WORK REQUEST
Below are the records; count the lines in which "from" occurs and report only that number.
── ENTRIES SUPPLIED ──
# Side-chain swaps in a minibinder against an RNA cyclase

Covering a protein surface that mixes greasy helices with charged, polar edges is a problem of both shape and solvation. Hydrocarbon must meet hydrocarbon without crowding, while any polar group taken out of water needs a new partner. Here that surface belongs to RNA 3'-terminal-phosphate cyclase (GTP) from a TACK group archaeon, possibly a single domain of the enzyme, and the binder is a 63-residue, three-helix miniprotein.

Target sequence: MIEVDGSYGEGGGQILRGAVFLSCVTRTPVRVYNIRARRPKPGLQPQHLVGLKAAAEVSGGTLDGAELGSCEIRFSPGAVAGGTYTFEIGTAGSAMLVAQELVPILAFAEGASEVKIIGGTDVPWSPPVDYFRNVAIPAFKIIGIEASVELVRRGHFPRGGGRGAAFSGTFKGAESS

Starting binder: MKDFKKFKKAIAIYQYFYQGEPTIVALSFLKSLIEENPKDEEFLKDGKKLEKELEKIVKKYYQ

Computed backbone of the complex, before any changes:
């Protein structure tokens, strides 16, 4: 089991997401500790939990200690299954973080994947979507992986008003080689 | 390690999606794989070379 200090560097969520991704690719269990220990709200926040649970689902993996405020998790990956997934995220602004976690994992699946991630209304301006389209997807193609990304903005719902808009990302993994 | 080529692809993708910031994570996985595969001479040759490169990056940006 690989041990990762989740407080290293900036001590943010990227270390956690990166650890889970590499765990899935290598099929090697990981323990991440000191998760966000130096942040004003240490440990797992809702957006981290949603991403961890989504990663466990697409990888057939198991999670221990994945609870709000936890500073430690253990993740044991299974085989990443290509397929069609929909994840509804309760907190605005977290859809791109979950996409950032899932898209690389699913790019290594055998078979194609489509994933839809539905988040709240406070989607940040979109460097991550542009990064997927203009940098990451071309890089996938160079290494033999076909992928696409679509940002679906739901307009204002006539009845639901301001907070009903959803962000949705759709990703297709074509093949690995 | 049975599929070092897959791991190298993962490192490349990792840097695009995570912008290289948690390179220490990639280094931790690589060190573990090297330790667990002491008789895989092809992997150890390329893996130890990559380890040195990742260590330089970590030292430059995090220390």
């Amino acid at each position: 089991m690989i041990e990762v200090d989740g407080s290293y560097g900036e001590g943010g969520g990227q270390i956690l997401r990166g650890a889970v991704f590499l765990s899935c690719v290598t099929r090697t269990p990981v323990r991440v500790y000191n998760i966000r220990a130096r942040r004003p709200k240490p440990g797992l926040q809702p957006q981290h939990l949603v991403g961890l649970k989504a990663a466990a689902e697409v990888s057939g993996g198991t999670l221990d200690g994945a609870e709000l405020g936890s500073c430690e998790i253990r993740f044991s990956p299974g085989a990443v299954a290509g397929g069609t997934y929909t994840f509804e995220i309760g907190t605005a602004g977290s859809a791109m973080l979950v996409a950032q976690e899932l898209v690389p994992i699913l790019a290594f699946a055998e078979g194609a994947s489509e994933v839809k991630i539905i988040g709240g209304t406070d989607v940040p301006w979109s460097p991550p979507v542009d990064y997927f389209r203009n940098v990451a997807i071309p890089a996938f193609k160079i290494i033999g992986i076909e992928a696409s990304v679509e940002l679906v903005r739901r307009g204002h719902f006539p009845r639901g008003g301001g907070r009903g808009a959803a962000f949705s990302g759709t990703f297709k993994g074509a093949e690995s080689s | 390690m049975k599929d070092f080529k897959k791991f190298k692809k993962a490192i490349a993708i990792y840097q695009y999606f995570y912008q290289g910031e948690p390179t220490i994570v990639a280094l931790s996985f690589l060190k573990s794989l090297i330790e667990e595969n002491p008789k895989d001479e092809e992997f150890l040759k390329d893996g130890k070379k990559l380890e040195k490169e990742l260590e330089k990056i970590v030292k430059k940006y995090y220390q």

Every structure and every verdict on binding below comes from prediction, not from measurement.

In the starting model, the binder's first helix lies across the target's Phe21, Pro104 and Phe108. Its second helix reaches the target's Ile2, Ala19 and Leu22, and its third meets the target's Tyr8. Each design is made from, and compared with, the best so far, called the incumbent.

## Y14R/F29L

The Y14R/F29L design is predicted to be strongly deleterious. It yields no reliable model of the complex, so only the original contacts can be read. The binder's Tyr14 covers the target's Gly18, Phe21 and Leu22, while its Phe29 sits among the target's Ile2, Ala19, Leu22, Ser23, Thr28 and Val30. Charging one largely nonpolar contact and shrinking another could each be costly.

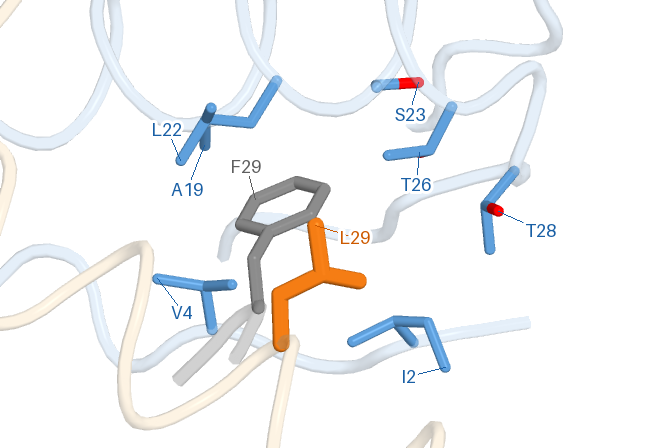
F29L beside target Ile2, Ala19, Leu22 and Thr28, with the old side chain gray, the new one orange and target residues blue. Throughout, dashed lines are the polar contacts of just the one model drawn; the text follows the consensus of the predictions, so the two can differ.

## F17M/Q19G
───
SOLVED EXERCISE
3